The source of EEG and LFP signals
“Field potentials, although easy to record, are difficult to interpret.”
—Ulla Mitzdorf (Mitzdorf, 1985)
So far, we have used “EEG” as the umbrella term to describe extracellular electrical recordings from the brain. More accurately, the use of the term EEG should perhaps be limited to non-invasive recordings from the scalp, with the term electrocorticogram (ECoG) used to describe recordings made from electrodes placed directly on the cortical surface. Local field potential (LFP) refers to the signal recorded using deeper microelectrodes, located in specific cortical or subcortical layers. LFP signals are typically an order of magnitude larger than their EEG counterparts. This is because the currents are attenuated as they pass through various cortical layers and through the entire thickness of the skull before being recorded as EEG signals, a disparity that had been noted by both Caton and Beck (Caton, 1877; Beck, 1891; Brazier, 1961).
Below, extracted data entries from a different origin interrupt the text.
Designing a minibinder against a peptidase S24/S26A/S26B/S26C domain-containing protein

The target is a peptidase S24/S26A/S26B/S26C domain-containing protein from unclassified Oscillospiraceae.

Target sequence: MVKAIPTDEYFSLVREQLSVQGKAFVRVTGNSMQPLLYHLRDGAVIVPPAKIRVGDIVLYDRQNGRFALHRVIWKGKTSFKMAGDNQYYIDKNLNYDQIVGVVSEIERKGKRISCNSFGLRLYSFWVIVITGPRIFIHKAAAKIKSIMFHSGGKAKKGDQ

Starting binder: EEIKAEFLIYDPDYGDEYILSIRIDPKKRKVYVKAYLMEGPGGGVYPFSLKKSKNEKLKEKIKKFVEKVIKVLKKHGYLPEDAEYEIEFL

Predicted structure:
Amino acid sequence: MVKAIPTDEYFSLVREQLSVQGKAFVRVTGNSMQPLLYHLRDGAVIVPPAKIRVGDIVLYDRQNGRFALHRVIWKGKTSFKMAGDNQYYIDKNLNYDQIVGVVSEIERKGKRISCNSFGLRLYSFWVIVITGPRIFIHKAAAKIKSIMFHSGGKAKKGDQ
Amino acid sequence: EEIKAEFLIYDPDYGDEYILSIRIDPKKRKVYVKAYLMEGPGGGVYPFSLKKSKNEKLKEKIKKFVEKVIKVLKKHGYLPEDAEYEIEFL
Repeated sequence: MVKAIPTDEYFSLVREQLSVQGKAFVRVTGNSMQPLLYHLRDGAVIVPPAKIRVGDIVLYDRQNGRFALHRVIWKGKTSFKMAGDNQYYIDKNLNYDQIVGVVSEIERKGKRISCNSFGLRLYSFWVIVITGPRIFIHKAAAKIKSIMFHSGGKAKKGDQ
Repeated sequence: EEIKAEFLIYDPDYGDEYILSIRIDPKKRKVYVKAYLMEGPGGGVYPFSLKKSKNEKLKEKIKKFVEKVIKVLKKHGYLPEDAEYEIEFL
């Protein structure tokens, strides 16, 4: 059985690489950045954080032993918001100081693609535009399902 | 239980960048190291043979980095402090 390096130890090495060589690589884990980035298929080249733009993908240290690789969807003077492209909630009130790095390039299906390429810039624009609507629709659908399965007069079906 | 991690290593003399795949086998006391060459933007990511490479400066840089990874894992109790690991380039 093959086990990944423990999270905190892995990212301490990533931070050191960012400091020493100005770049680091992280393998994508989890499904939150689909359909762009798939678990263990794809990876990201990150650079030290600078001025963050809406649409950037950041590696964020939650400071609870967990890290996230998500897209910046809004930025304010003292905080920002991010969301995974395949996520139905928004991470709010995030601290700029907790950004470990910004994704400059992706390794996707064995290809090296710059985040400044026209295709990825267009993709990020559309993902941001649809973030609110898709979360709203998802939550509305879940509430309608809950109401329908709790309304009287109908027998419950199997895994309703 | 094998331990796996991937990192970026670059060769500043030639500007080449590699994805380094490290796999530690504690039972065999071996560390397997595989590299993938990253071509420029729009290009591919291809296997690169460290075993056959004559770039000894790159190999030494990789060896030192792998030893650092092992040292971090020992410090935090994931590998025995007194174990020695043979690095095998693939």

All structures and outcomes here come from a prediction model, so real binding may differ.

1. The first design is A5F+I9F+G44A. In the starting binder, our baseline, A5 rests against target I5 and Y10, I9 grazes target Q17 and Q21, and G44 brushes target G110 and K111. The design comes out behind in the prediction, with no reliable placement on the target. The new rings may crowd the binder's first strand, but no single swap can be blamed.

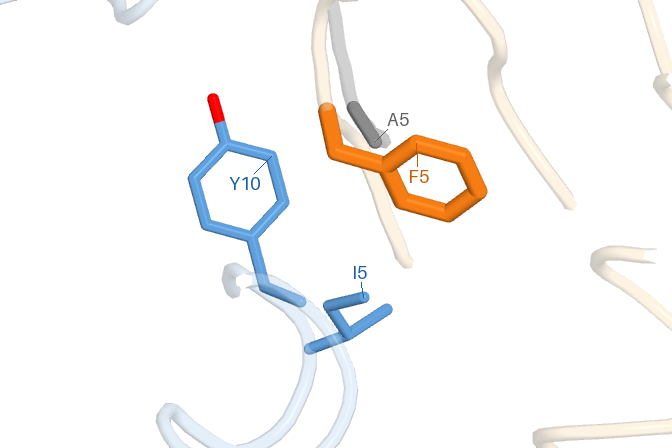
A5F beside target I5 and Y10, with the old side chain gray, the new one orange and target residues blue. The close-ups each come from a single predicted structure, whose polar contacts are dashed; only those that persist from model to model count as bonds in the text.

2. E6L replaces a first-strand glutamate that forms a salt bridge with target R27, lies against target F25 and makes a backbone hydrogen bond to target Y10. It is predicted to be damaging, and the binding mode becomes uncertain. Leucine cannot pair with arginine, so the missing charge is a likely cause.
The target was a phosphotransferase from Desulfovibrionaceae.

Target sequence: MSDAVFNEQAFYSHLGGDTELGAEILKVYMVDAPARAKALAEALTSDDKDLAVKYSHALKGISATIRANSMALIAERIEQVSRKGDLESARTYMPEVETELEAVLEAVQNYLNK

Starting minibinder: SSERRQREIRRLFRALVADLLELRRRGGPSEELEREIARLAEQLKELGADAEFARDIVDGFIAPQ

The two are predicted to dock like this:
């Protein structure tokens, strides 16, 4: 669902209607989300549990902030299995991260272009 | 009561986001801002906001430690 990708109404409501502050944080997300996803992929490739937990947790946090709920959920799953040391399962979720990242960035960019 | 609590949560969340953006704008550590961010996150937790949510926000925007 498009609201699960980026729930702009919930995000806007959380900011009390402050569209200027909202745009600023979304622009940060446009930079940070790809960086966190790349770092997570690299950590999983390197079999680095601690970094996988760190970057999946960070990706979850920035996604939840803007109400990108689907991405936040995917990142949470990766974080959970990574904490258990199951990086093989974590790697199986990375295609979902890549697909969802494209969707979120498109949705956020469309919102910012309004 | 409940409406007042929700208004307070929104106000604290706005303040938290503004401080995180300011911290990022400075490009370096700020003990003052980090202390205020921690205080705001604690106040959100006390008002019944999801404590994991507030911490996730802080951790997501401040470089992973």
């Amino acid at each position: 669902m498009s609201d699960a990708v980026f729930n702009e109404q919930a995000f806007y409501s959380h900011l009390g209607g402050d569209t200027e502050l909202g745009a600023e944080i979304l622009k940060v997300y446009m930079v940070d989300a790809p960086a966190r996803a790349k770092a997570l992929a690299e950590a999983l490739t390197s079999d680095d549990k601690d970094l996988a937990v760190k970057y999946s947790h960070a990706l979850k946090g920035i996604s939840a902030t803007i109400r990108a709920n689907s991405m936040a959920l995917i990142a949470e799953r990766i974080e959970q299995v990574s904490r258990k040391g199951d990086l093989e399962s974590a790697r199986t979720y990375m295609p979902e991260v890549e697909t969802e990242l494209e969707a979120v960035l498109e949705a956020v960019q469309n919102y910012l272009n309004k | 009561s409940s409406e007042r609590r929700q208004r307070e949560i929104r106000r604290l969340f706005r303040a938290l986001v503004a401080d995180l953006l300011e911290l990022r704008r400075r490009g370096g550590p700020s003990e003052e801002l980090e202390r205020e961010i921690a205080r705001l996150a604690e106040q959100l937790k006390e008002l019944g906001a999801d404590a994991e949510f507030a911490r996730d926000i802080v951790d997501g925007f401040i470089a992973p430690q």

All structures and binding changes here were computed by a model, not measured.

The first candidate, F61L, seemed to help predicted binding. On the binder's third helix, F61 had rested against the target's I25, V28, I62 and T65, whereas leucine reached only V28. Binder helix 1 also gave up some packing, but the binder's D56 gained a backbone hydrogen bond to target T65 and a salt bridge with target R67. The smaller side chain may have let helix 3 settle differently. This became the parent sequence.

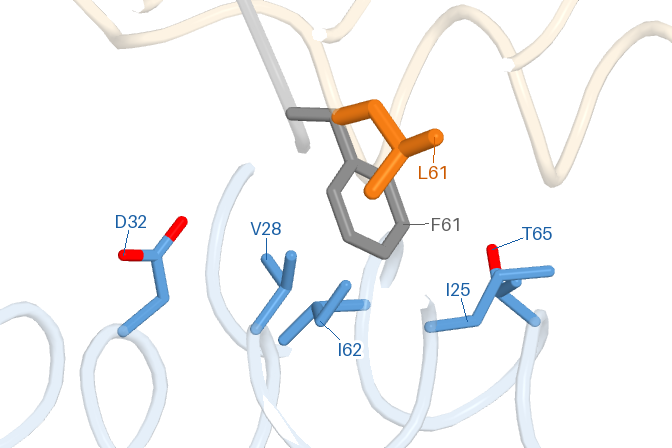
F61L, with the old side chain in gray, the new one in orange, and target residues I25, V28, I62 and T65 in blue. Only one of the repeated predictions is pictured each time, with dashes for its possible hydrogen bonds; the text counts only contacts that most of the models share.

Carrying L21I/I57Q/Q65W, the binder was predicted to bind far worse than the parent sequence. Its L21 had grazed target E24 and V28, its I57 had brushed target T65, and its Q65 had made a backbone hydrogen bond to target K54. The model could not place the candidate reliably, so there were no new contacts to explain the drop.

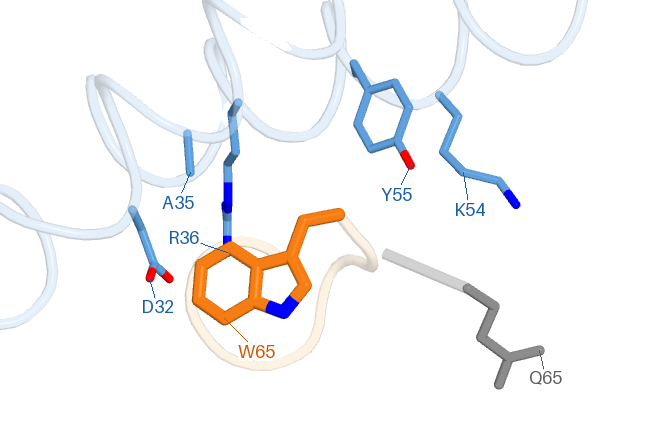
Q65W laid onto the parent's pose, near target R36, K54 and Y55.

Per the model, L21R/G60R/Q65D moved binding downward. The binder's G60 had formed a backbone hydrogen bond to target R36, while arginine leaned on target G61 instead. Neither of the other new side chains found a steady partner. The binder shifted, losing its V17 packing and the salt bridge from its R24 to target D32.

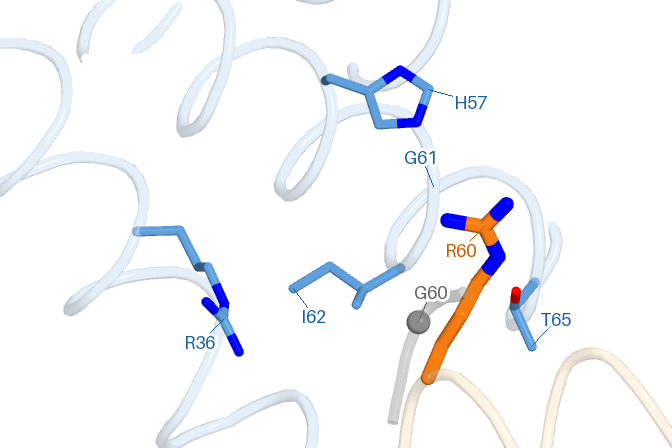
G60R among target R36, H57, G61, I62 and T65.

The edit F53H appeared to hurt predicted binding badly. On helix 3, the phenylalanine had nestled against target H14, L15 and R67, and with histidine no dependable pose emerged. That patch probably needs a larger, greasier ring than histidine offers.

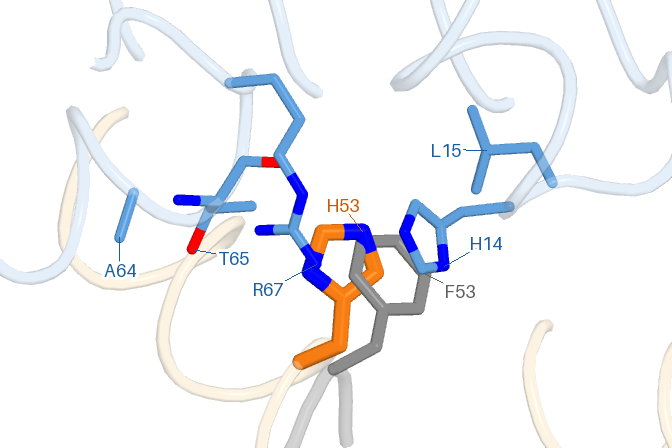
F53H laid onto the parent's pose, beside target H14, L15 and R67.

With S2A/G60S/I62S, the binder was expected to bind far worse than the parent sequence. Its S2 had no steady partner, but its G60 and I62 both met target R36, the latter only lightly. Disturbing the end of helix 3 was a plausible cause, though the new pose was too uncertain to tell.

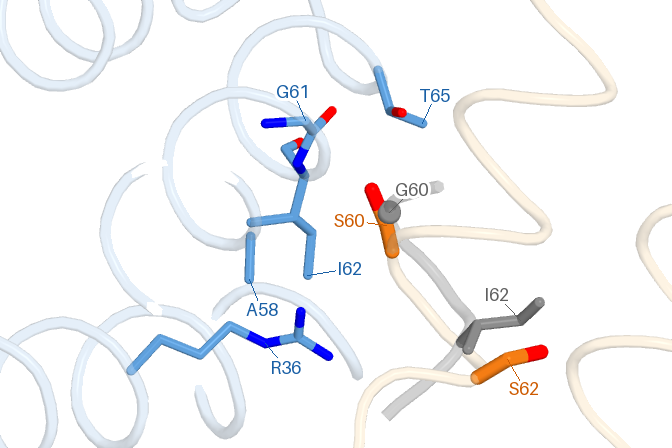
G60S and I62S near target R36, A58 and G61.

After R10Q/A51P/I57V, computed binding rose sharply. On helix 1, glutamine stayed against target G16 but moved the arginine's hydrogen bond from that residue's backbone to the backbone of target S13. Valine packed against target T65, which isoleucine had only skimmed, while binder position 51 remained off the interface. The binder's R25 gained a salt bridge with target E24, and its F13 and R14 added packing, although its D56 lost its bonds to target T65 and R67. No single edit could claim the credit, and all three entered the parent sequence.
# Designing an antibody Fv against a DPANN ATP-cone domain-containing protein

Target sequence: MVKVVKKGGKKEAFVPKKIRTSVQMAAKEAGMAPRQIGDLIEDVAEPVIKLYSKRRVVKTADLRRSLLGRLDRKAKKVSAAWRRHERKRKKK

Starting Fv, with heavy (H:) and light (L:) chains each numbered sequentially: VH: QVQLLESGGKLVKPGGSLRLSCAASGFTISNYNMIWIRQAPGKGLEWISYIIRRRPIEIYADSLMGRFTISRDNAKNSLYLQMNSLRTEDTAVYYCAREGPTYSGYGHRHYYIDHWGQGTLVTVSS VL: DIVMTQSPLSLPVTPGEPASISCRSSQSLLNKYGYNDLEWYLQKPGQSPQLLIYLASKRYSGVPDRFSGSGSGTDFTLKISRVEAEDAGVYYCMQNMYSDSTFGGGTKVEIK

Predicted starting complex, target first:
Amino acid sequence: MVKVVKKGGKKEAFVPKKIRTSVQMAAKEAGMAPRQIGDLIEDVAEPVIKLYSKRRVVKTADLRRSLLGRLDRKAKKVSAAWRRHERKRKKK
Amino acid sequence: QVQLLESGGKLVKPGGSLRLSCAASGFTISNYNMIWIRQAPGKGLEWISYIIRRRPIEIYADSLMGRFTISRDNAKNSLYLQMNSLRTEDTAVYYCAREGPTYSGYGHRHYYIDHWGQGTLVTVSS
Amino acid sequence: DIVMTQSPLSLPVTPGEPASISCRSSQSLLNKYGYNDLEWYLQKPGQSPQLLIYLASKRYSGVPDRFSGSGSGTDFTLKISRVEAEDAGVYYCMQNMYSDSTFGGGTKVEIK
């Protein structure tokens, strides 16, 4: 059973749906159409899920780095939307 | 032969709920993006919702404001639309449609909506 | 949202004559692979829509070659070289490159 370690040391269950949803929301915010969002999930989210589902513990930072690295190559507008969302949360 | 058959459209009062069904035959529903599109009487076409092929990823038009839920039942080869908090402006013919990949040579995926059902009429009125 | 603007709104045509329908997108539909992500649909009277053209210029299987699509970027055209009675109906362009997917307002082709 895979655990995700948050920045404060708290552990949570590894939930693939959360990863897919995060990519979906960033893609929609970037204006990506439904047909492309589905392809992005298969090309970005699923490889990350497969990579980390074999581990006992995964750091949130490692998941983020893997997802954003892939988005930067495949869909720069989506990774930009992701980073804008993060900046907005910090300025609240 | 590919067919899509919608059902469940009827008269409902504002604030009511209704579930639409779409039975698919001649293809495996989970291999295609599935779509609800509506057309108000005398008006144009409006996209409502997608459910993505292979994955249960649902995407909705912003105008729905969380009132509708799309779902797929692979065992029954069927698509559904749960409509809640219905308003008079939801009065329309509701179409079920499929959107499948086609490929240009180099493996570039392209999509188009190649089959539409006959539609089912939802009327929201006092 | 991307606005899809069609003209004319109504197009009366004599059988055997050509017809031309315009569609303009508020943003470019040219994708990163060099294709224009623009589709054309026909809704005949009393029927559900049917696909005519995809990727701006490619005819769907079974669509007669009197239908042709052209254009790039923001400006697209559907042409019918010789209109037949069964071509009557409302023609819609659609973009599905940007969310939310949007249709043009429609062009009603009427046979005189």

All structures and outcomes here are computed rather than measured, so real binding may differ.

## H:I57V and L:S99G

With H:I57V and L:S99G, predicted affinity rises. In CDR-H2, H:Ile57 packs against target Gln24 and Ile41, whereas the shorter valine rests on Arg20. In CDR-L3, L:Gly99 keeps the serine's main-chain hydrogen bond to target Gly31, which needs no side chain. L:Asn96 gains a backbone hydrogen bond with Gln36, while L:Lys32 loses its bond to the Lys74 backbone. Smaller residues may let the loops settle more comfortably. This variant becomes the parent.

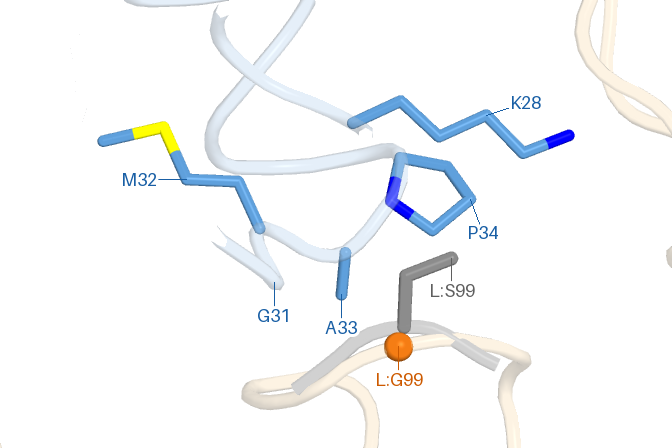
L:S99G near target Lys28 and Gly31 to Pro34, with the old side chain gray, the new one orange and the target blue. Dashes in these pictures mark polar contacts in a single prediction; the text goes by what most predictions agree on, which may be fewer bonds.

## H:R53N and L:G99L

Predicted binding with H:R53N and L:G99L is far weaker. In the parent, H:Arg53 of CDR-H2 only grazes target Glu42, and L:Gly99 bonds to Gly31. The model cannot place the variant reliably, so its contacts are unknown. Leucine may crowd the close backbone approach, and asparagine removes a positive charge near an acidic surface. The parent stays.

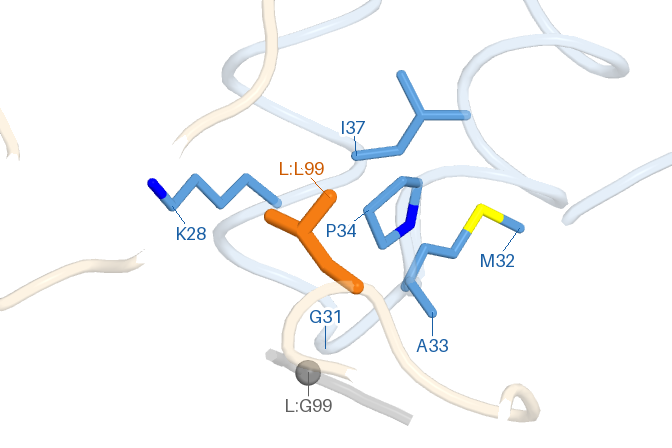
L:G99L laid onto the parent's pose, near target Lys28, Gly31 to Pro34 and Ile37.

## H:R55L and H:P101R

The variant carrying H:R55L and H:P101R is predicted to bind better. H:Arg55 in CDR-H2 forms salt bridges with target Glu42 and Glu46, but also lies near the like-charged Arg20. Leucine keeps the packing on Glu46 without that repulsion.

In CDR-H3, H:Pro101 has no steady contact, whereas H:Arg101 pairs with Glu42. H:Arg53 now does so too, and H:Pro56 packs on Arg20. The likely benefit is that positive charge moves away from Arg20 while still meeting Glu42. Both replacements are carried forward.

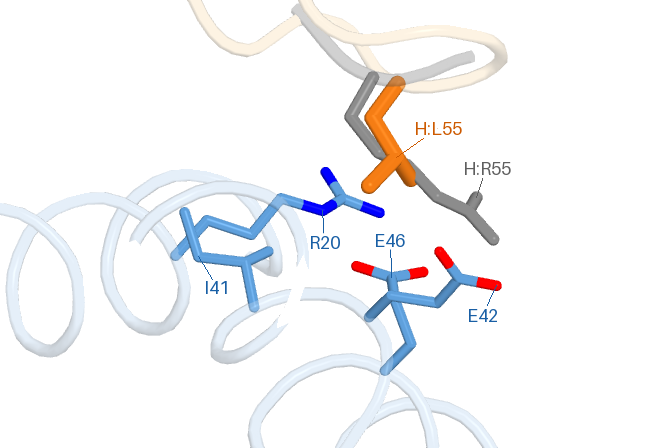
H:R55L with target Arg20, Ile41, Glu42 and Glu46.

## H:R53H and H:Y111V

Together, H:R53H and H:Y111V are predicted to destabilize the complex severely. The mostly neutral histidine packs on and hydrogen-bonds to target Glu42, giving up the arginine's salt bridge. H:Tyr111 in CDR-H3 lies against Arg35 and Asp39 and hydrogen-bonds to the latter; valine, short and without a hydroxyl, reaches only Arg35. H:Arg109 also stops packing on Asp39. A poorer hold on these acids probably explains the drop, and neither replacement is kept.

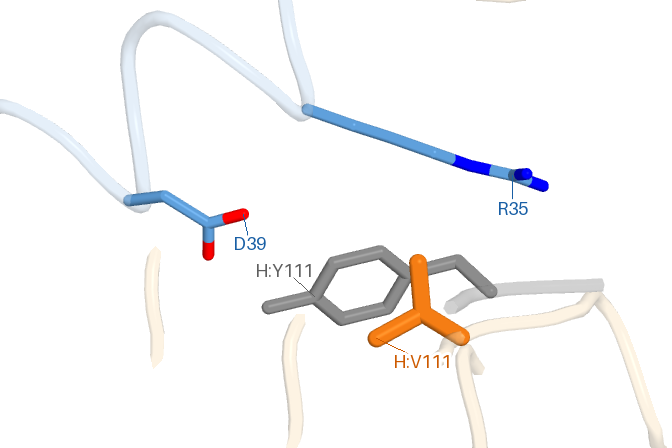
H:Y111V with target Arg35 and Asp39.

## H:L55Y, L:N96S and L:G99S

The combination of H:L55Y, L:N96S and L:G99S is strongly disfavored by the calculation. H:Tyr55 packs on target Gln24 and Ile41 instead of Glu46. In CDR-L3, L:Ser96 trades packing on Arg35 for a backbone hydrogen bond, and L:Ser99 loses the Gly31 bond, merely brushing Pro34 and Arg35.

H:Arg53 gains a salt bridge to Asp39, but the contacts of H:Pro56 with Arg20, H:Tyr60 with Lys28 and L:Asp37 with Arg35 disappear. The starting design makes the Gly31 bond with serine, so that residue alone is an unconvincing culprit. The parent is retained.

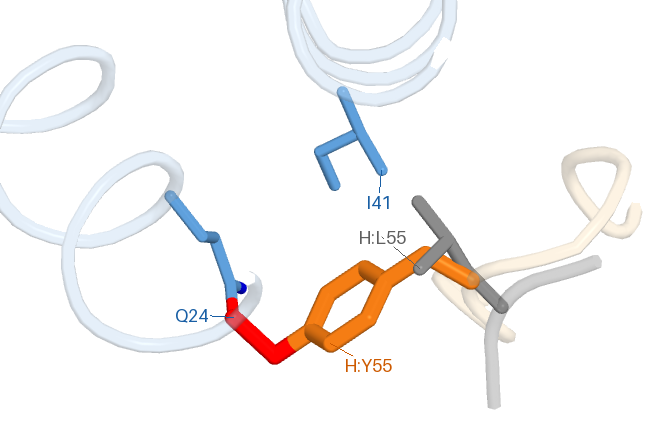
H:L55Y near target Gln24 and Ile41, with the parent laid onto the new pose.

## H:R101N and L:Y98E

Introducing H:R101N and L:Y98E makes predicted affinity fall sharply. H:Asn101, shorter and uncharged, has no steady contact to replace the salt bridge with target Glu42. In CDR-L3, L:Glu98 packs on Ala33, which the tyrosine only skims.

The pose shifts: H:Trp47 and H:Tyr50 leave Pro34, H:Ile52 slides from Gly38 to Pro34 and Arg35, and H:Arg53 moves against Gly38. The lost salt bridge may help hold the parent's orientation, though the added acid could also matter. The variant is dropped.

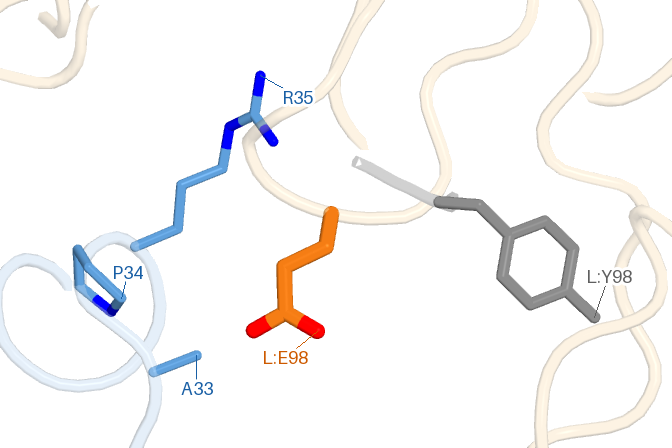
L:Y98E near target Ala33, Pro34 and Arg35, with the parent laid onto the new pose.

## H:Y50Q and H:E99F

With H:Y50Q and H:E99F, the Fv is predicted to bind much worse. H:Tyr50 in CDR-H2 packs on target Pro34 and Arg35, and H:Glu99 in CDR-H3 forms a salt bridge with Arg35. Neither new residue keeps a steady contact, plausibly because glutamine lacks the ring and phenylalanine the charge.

It is generally believed that the LFP signal reflects the electrical currents associated with synaptic activity in a local population of neurons around the electrode (Renshaw et al., 1940; Mitzdorf, 1985, 1991; Niedermeyer and Lopes da Silva, 2005). An excitatory synaptic input generates a sink, as positively charged ions leave the extracellular space and flow into the cell. This should result in a negative deflection of the LFP on an electrode located near the synapse. Similarly, an inhibitory post-synaptic potential should lead to a source, resulting in a positive deflection of the LFP. However, shunting inhibition should result in zero net current flow, and should therefore be associated with no changes in the LFP.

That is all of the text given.